ASSIGNMENT
Copy word for word the lines in the records below, starting at the line with "W to Q at position 16 replaces" and ending at the line with "W to Q at position 16, with". Skip the pictures.

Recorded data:
□ □ □ □ □ □ □

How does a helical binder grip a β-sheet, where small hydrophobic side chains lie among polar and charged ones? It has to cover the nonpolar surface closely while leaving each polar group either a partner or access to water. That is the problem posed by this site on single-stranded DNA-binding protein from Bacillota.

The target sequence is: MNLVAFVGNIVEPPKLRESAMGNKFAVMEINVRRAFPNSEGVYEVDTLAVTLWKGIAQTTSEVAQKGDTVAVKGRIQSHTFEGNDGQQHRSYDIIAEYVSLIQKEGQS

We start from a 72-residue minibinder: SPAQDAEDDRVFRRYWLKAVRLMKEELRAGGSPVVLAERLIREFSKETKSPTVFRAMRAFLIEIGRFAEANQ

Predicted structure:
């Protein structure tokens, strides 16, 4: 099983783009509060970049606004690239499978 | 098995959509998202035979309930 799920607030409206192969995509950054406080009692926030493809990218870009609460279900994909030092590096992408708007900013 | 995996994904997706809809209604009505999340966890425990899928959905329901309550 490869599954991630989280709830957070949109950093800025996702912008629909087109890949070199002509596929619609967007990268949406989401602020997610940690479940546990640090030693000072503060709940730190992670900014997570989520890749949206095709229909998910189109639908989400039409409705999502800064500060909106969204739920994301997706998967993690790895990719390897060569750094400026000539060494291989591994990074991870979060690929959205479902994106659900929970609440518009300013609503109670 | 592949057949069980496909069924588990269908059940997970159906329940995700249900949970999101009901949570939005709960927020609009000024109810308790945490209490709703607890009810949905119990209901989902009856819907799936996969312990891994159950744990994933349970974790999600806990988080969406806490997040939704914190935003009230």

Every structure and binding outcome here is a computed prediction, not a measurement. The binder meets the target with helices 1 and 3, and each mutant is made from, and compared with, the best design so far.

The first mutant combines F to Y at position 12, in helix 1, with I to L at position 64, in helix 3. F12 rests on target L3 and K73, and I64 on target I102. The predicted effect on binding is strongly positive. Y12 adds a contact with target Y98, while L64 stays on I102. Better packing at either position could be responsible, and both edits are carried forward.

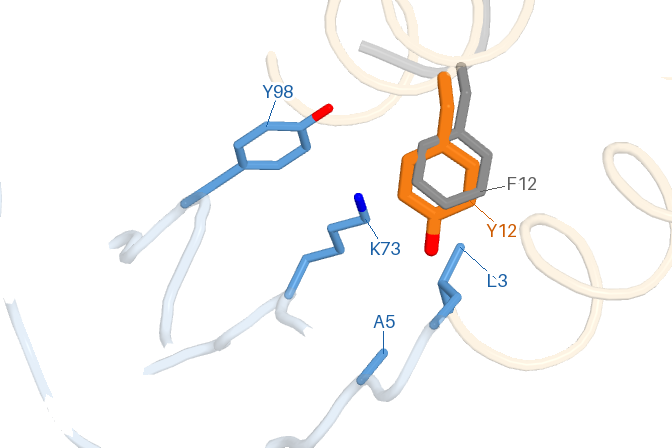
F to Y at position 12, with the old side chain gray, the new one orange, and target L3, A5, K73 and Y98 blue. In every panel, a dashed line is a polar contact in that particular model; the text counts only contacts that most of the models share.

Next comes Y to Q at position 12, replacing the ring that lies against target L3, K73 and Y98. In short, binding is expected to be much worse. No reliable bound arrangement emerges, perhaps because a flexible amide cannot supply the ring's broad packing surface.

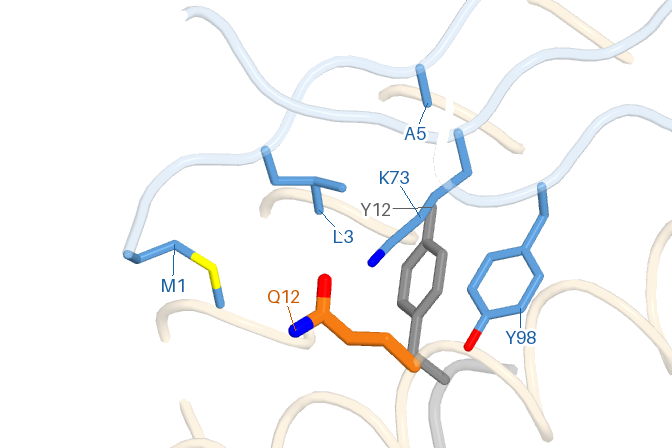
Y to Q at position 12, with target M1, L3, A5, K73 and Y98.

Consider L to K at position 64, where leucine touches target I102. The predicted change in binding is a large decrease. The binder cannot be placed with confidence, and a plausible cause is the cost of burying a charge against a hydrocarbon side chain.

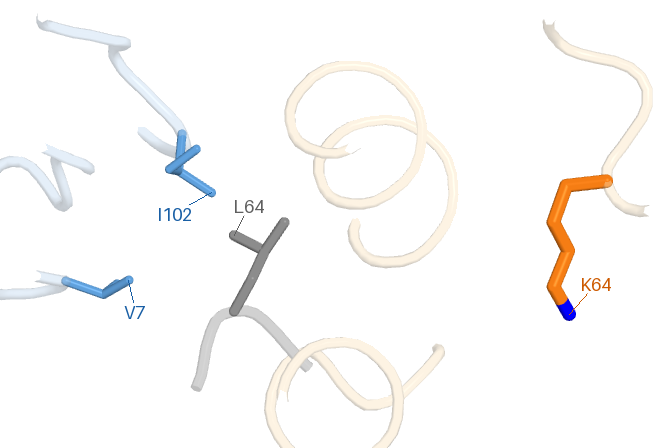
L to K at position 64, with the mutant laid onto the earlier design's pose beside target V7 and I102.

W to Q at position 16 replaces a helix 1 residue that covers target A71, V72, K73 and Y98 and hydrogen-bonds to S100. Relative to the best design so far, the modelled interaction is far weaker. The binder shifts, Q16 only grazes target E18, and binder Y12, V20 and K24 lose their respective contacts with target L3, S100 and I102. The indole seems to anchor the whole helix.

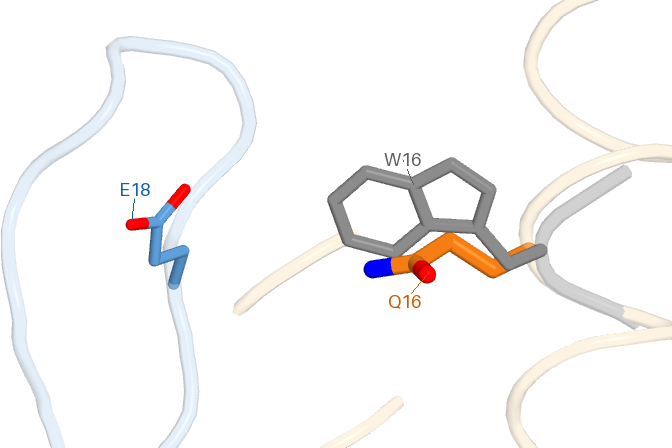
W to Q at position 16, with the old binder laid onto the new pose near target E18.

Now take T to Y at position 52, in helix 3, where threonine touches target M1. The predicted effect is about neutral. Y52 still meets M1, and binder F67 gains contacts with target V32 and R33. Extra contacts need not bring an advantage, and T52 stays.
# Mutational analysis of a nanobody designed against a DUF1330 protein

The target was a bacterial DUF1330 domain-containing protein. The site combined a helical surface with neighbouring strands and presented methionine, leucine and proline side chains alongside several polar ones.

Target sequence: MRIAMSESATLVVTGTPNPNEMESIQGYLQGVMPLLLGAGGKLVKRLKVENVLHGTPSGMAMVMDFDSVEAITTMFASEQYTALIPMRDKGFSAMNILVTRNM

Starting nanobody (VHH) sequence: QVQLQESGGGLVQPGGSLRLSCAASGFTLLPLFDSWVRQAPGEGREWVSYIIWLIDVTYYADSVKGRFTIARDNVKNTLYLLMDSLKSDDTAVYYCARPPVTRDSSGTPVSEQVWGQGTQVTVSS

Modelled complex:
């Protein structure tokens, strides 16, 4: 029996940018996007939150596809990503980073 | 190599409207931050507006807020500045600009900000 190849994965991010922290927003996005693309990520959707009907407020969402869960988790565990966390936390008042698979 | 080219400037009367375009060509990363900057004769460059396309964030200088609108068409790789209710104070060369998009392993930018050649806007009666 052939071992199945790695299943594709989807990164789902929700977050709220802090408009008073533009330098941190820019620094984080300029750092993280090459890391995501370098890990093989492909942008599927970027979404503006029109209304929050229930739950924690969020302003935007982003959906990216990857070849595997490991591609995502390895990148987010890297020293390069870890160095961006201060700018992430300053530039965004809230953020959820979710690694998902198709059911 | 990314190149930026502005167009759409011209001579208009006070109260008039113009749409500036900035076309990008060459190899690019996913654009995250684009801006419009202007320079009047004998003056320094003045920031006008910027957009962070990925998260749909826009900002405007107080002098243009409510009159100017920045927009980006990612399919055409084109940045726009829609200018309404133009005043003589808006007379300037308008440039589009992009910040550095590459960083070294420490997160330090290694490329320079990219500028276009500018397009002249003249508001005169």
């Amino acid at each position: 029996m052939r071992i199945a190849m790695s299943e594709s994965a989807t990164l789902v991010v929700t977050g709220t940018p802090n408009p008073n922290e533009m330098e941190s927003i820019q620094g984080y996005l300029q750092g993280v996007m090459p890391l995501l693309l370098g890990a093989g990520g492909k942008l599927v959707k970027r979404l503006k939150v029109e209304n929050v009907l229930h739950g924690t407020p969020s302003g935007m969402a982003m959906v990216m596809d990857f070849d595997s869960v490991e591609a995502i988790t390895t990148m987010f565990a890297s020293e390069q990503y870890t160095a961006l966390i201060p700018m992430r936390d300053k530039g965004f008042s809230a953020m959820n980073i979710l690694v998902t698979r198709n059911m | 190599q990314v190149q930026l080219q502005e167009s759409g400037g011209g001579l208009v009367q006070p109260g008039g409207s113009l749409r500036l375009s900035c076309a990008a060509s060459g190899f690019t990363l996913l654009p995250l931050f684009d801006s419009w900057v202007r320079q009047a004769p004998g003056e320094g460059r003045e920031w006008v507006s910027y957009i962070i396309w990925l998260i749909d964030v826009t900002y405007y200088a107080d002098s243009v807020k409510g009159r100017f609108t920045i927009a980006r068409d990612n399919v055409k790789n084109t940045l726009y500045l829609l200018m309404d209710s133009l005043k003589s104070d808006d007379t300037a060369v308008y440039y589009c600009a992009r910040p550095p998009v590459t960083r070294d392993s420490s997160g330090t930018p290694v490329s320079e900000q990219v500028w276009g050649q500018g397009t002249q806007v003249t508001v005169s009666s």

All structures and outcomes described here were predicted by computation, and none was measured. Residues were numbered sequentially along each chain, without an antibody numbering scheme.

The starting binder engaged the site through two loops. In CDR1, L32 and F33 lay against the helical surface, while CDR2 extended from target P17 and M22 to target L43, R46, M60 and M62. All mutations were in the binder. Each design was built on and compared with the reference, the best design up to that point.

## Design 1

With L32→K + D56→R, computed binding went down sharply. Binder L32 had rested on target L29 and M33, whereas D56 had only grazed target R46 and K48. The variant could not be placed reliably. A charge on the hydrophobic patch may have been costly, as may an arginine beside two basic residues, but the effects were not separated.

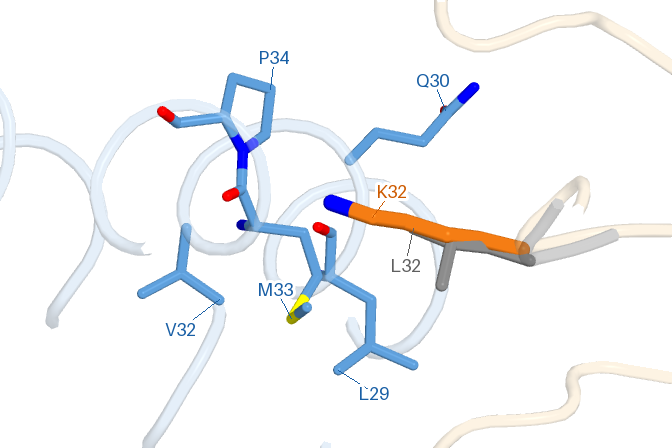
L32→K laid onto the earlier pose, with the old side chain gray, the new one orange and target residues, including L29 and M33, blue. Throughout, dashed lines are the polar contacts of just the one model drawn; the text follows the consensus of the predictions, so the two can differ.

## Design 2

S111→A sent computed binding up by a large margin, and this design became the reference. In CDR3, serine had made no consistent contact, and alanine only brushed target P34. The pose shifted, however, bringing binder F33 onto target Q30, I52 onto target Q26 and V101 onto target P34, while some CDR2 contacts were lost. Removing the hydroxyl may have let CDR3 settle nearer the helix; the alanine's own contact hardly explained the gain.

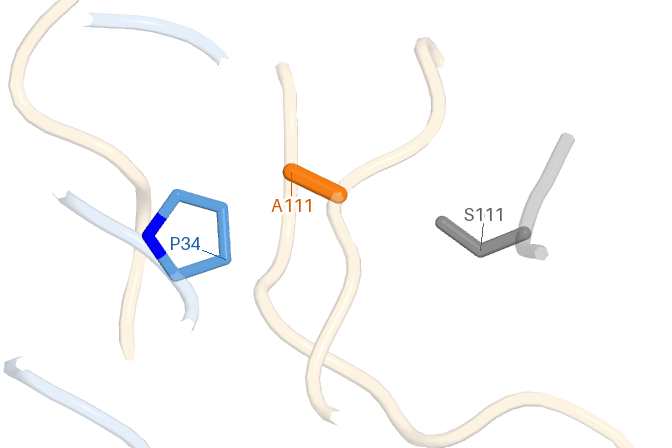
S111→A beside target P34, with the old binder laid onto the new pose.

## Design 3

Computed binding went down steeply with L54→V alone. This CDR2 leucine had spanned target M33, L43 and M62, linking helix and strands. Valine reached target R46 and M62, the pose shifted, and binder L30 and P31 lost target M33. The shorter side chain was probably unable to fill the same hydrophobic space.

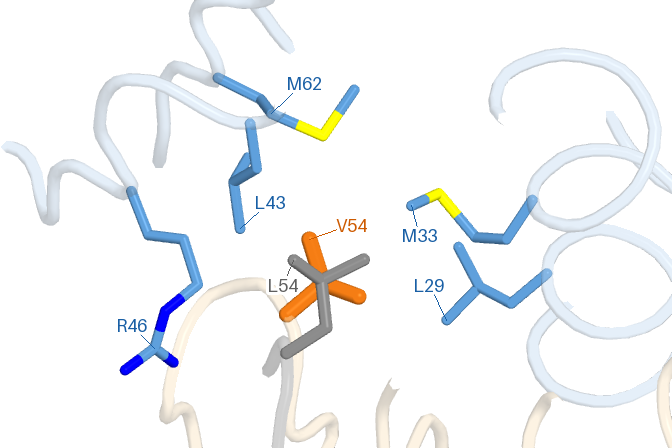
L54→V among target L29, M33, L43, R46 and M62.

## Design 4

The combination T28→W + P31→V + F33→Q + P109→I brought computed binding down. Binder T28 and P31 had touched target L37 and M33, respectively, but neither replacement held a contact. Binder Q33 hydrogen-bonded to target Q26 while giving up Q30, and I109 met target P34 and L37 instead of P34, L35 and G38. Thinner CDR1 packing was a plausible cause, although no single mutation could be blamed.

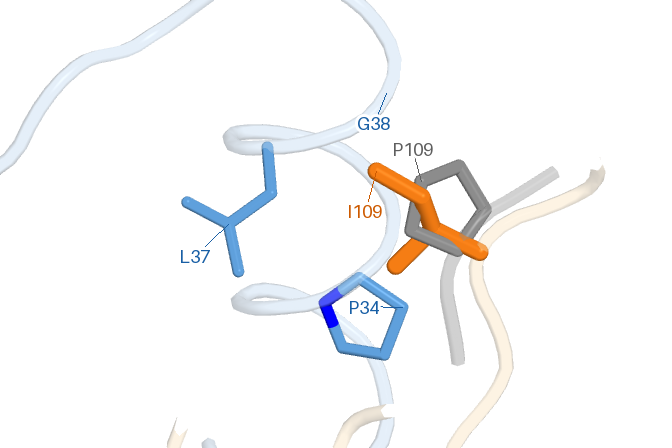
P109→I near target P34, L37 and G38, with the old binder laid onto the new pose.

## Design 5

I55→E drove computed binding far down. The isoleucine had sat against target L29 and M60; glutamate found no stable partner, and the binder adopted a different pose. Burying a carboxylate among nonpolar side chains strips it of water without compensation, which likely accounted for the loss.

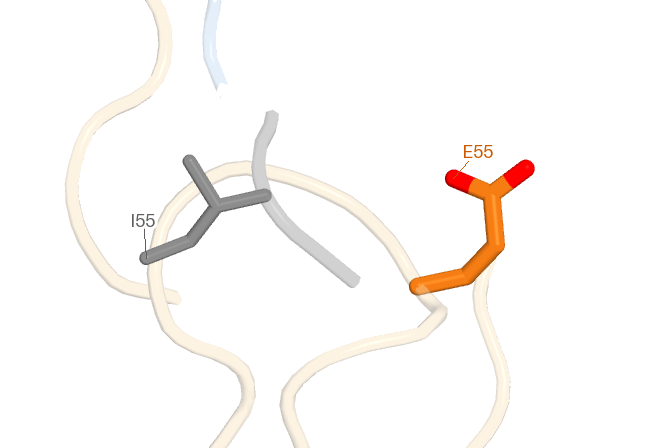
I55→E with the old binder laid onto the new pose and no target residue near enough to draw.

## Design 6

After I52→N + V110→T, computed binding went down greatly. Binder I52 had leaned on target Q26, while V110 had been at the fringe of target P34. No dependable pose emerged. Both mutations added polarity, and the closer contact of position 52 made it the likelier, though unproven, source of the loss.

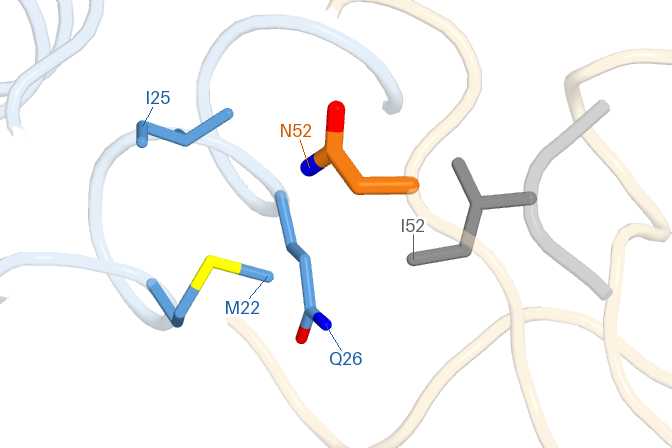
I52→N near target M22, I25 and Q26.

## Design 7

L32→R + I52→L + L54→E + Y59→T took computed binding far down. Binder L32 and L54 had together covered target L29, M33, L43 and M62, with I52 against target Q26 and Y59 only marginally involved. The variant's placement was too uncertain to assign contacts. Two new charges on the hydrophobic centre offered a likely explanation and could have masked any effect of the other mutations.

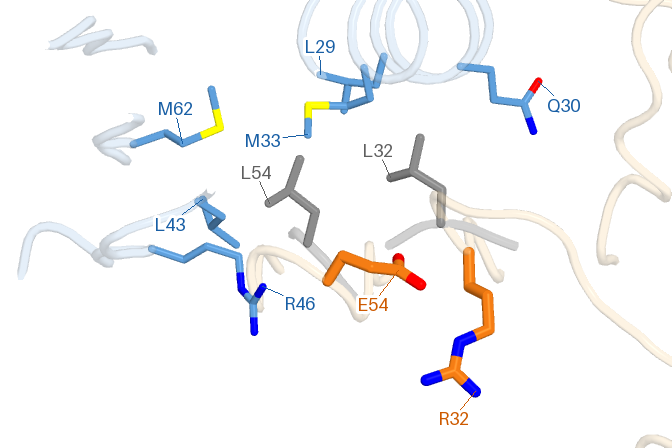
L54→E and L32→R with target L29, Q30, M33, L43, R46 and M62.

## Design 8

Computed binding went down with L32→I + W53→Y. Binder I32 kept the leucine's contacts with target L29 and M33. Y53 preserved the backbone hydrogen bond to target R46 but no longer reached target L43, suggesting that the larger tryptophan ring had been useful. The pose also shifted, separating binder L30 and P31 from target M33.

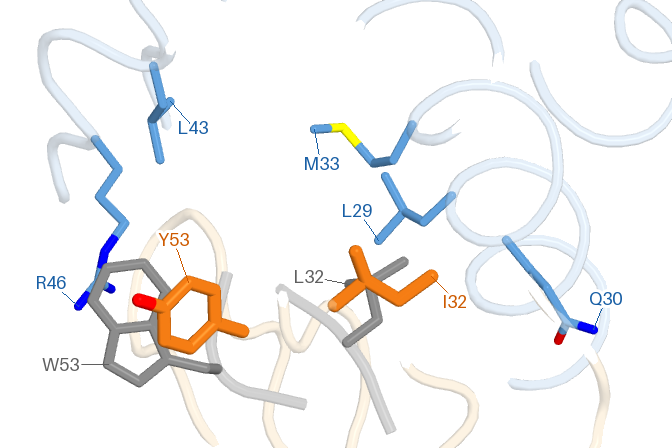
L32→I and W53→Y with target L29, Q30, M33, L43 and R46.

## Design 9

□ □ □ □ □ □ □

EXERCISE OUTPUT
W to Q at position 16 replaces a helix 1 residue that covers target A71, V72, K73 and Y98 and hydrogen-bonds to S100. Relative to the best design so far, the modelled interaction is far weaker. The binder shifts, Q16 only grazes target E18, and binder Y12, V20 and K24 lose their respective contacts with target L3, S100 and I102. The indole seems to anchor the whole helix.

W to Q at position 16, with the old binder laid onto the new pose near target E18.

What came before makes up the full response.